## [Exercise prompt]
Among the entries below, extract exactly the lines that run from the one with "# Nanobody design" through the one with "The target was a DUF3427", both ends included.

## [Data to use]
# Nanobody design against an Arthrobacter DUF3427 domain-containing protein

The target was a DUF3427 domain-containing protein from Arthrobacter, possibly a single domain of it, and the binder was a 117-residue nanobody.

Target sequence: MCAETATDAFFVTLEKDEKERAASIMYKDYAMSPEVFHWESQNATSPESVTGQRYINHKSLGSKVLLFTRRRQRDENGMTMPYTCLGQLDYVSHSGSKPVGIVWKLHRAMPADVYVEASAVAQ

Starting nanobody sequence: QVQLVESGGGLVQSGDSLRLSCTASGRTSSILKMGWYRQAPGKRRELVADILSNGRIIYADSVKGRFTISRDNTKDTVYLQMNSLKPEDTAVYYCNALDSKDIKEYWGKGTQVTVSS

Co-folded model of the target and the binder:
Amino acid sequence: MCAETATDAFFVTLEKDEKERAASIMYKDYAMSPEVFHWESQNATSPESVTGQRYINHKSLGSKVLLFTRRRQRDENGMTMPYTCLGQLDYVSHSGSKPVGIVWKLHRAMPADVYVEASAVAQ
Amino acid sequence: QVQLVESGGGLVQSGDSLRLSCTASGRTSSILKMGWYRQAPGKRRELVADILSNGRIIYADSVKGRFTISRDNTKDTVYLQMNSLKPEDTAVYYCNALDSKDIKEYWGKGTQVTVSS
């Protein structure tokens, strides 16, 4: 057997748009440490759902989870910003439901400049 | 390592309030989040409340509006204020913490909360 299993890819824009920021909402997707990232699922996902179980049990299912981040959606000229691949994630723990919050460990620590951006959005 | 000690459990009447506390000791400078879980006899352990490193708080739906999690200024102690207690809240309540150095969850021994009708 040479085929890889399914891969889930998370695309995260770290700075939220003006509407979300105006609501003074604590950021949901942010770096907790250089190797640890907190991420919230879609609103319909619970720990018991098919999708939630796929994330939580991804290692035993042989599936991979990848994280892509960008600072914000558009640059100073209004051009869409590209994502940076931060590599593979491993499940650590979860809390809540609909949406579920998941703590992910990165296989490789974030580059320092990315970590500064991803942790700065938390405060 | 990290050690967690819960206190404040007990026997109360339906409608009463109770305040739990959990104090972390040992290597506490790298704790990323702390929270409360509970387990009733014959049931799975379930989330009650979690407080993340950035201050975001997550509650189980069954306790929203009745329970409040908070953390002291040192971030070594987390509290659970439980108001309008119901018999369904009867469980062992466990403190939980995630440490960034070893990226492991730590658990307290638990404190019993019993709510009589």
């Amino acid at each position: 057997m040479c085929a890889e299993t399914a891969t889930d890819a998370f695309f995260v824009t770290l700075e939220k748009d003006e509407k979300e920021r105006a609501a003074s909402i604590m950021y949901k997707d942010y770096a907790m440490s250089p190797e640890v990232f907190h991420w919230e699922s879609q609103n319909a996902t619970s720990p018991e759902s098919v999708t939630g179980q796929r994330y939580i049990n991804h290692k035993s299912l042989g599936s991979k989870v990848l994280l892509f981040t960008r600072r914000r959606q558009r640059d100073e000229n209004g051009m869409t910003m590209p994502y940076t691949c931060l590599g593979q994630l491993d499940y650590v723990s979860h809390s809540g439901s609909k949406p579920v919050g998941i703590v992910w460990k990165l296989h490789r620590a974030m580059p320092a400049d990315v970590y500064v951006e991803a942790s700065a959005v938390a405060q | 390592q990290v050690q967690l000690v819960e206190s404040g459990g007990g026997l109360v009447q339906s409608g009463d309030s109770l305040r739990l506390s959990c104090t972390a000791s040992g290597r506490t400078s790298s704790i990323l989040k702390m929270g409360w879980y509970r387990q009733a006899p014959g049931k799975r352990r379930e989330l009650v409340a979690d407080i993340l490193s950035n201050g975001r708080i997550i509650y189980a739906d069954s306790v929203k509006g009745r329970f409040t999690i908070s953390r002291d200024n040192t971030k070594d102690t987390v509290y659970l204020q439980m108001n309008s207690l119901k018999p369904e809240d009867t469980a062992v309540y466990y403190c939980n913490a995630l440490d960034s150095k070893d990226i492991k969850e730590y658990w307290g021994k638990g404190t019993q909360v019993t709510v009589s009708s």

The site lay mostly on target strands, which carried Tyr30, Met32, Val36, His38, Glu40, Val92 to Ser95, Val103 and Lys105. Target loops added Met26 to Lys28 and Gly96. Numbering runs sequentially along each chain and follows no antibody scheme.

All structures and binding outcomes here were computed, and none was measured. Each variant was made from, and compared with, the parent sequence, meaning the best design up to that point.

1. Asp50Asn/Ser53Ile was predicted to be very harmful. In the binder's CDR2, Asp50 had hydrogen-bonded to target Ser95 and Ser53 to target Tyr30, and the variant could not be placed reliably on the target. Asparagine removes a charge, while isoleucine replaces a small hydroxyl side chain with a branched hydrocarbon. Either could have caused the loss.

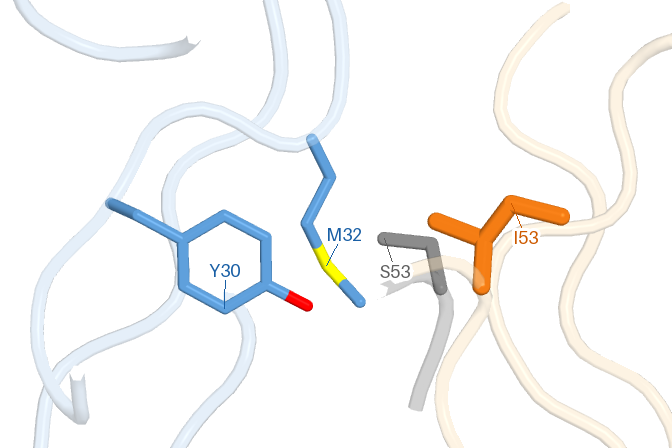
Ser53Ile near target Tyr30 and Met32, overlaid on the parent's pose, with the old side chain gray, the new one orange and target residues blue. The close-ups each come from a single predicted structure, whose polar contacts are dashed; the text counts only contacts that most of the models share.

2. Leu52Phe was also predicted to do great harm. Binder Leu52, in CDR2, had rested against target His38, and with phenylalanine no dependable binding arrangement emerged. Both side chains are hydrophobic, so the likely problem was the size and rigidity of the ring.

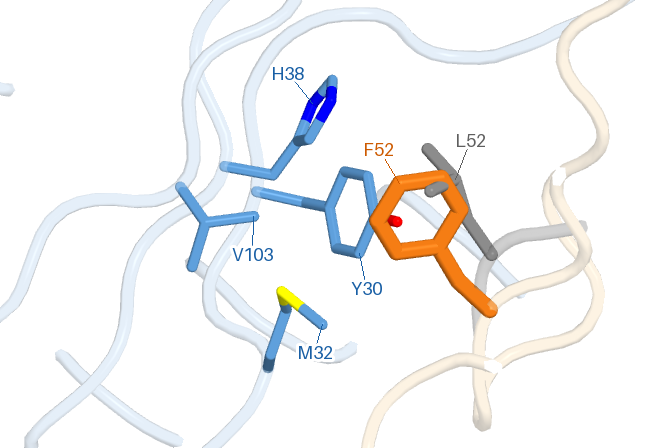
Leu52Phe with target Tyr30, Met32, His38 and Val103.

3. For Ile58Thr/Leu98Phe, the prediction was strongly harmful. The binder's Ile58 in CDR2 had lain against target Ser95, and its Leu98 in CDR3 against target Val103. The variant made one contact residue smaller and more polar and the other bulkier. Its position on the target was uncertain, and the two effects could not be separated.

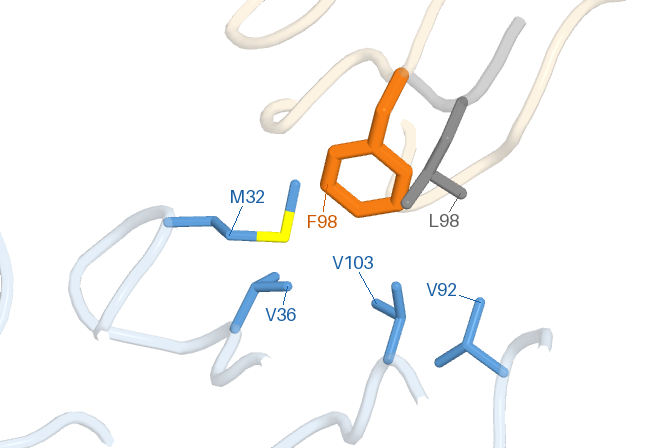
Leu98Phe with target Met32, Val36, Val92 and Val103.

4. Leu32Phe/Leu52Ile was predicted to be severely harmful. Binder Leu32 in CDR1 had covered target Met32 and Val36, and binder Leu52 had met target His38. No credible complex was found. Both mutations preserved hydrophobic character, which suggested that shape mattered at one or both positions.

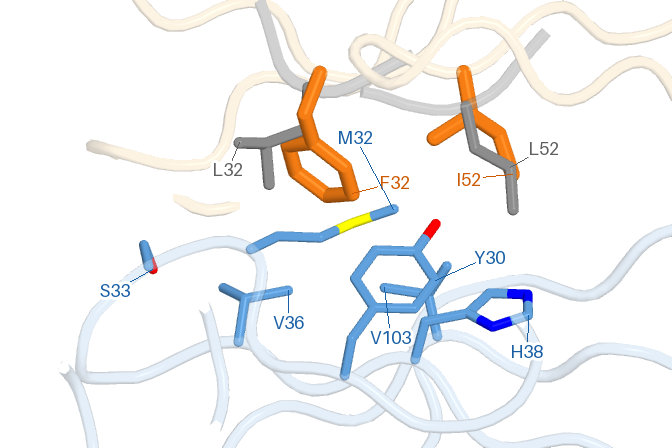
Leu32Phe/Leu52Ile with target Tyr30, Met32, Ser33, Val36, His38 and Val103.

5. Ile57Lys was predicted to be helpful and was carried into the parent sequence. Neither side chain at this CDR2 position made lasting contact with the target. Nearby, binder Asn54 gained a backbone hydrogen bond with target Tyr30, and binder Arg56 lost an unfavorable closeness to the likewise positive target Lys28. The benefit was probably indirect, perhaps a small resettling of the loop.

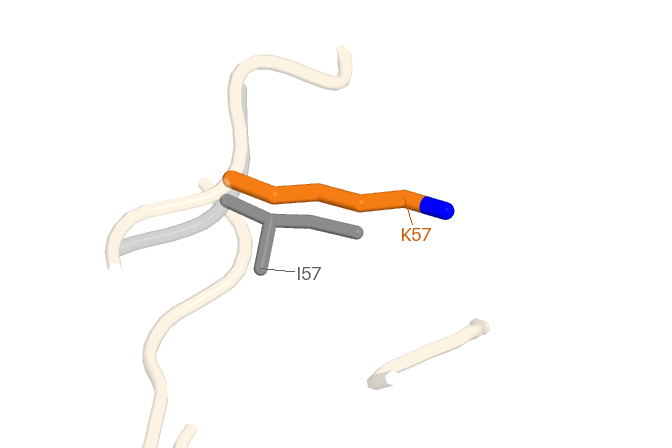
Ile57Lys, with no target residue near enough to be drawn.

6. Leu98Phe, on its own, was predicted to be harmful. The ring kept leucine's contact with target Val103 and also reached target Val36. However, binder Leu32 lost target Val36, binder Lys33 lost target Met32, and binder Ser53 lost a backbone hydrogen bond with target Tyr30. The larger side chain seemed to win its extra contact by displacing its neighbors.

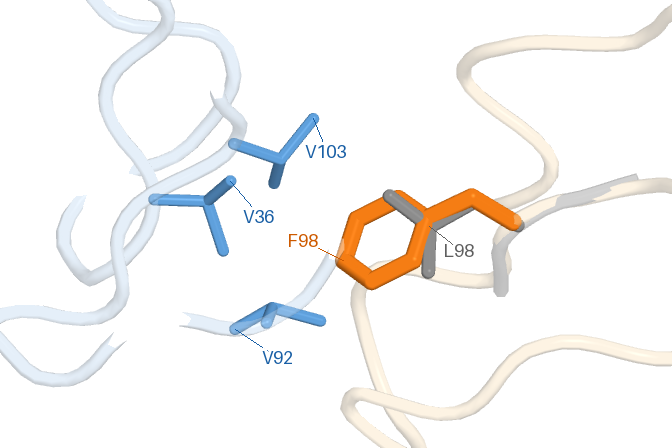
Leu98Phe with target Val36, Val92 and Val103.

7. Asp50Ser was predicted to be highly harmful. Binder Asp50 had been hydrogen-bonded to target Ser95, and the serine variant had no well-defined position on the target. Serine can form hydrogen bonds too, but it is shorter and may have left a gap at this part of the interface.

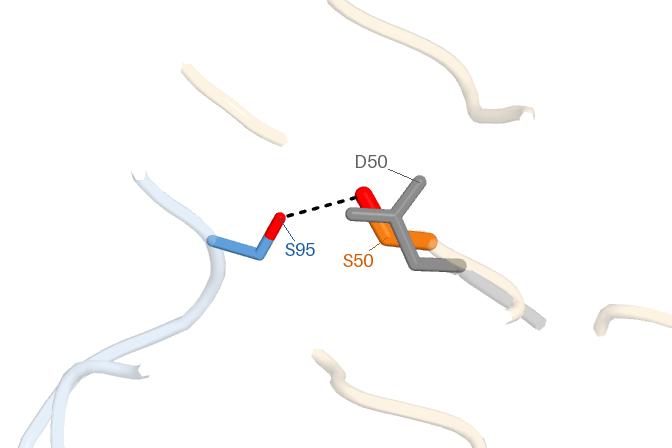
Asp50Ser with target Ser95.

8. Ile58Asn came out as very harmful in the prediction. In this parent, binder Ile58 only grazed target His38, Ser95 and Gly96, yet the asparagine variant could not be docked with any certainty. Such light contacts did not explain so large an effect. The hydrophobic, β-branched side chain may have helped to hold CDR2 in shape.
---
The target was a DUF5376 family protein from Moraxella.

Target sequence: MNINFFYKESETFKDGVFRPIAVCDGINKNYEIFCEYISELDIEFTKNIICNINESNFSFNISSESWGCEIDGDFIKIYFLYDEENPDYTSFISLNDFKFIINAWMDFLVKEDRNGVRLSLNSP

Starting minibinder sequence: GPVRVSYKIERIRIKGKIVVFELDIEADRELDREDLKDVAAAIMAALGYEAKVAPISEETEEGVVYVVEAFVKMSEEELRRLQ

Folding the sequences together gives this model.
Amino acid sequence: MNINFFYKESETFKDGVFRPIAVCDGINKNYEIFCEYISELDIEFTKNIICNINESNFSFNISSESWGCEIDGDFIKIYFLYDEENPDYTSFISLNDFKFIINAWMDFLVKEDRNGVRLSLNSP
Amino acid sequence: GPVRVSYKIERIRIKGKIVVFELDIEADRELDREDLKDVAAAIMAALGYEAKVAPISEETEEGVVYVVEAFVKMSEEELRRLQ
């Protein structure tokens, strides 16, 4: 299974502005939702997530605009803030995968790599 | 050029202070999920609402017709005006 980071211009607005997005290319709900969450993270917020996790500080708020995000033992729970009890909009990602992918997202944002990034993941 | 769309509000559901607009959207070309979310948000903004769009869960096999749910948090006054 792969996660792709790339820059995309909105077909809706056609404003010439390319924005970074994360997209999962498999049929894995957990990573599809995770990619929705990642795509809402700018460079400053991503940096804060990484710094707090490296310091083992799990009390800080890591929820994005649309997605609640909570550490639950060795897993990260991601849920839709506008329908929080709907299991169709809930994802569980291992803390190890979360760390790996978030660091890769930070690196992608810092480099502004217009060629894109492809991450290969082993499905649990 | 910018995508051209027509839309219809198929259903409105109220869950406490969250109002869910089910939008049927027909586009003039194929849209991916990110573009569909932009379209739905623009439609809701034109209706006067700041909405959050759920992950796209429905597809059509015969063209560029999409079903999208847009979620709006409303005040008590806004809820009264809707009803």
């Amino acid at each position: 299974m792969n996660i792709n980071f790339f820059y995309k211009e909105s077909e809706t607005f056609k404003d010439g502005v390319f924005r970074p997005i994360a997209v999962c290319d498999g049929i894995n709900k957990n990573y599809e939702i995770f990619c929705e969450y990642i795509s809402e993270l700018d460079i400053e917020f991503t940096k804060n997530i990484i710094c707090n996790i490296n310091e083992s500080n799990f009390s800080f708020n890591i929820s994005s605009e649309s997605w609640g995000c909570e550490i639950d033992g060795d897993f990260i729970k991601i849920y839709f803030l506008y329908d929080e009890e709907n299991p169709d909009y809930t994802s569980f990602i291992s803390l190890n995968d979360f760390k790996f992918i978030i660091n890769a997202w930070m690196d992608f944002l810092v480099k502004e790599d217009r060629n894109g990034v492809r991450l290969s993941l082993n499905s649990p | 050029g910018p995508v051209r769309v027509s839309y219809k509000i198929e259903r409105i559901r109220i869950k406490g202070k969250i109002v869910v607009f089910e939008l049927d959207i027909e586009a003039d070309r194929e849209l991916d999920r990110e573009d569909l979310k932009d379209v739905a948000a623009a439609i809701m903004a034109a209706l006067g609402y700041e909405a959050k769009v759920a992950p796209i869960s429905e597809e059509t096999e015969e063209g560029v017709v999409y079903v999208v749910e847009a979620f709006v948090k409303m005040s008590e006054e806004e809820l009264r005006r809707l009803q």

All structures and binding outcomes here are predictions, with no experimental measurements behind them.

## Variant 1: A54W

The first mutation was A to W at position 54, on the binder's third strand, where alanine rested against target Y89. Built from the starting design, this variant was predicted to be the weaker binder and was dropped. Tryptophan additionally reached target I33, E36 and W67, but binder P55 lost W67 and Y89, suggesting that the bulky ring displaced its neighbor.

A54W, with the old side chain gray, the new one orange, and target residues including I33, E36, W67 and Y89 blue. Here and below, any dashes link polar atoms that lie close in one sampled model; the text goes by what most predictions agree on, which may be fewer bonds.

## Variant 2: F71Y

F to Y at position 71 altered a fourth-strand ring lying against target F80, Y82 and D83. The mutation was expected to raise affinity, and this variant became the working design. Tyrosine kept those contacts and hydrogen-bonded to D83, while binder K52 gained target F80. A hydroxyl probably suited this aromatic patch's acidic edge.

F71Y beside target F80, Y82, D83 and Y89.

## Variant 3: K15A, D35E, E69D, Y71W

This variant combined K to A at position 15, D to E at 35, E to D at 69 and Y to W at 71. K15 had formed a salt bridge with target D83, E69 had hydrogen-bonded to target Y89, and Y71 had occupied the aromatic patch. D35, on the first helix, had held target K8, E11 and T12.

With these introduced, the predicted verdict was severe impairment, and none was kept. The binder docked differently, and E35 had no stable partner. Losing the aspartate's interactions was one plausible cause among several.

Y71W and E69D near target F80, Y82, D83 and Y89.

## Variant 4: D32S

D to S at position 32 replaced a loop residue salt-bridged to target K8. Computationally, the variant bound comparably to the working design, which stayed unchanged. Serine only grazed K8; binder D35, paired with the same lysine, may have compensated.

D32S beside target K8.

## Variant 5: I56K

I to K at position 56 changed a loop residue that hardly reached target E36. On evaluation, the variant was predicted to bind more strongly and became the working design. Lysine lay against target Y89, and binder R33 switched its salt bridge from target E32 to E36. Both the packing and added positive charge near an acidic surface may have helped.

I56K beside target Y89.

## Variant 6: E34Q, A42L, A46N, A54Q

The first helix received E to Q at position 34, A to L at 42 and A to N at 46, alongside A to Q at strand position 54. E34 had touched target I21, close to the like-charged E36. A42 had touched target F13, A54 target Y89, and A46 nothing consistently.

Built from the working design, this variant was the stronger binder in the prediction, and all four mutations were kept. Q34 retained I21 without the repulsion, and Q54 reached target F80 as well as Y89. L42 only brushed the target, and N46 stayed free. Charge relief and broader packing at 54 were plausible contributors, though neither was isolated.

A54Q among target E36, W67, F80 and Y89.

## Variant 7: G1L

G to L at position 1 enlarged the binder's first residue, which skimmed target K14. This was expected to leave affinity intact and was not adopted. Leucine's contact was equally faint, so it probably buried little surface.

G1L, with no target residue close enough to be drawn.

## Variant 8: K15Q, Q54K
---
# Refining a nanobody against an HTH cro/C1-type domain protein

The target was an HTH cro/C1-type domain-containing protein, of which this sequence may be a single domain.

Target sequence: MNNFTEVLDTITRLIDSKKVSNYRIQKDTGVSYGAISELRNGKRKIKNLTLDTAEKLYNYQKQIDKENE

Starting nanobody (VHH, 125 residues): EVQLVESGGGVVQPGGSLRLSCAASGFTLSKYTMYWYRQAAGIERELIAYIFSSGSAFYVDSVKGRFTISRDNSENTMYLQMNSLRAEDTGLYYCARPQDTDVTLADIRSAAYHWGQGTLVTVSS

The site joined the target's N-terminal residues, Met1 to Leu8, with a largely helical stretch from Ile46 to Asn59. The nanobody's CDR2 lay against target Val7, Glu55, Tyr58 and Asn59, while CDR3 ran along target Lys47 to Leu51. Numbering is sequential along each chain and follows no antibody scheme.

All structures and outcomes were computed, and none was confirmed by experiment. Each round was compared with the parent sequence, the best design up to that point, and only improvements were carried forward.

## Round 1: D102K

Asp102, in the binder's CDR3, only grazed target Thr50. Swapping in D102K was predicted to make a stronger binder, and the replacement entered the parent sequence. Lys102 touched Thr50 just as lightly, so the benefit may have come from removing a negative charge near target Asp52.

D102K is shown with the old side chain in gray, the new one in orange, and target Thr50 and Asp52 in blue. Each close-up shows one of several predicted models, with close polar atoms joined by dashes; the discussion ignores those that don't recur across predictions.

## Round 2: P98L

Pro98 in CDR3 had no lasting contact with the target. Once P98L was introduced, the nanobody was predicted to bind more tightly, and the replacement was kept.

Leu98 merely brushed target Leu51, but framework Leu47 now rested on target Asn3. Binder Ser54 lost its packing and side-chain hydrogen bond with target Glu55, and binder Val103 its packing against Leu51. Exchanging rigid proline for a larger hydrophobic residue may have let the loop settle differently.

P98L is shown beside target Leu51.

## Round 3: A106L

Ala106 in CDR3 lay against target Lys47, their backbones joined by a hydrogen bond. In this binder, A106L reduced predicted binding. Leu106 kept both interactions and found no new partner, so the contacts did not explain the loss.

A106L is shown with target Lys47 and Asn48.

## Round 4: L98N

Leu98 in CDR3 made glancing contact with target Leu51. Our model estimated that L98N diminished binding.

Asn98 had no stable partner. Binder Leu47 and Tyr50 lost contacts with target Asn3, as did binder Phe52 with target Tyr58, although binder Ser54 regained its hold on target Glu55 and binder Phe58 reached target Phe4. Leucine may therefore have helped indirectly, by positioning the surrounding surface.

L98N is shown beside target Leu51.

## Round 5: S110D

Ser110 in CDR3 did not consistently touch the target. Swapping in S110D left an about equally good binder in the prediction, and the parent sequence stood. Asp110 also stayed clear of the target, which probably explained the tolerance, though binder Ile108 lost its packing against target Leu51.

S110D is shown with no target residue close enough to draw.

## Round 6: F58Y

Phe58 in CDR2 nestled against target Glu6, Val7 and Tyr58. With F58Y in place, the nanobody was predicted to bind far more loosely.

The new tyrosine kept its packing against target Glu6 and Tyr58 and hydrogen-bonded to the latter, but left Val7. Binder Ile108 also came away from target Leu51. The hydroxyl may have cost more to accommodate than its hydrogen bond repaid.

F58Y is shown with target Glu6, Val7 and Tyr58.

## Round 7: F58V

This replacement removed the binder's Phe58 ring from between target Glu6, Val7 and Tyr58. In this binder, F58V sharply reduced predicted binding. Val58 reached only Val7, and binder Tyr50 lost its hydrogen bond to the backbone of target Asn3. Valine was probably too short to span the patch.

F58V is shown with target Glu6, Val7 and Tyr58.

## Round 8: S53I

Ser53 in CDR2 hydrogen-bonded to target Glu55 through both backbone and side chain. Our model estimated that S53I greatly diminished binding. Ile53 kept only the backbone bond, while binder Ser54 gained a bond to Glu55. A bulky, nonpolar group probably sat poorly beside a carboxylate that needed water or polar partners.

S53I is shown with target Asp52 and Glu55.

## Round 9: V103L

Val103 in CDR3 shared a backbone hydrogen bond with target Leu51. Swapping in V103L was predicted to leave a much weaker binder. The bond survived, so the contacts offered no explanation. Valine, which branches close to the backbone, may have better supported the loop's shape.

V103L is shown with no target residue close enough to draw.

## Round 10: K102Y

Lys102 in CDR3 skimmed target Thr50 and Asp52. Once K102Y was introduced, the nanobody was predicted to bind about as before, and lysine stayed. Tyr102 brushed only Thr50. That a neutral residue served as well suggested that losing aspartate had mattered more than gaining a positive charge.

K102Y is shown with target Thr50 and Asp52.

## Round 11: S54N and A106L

## [Reply to the task]
# Nanobody design against an Arthrobacter DUF3427 domain-containing protein

The target was a DUF3427 domain-containing protein from Arthrobacter, possibly a single domain of it, and the binder was a 117-residue nanobody.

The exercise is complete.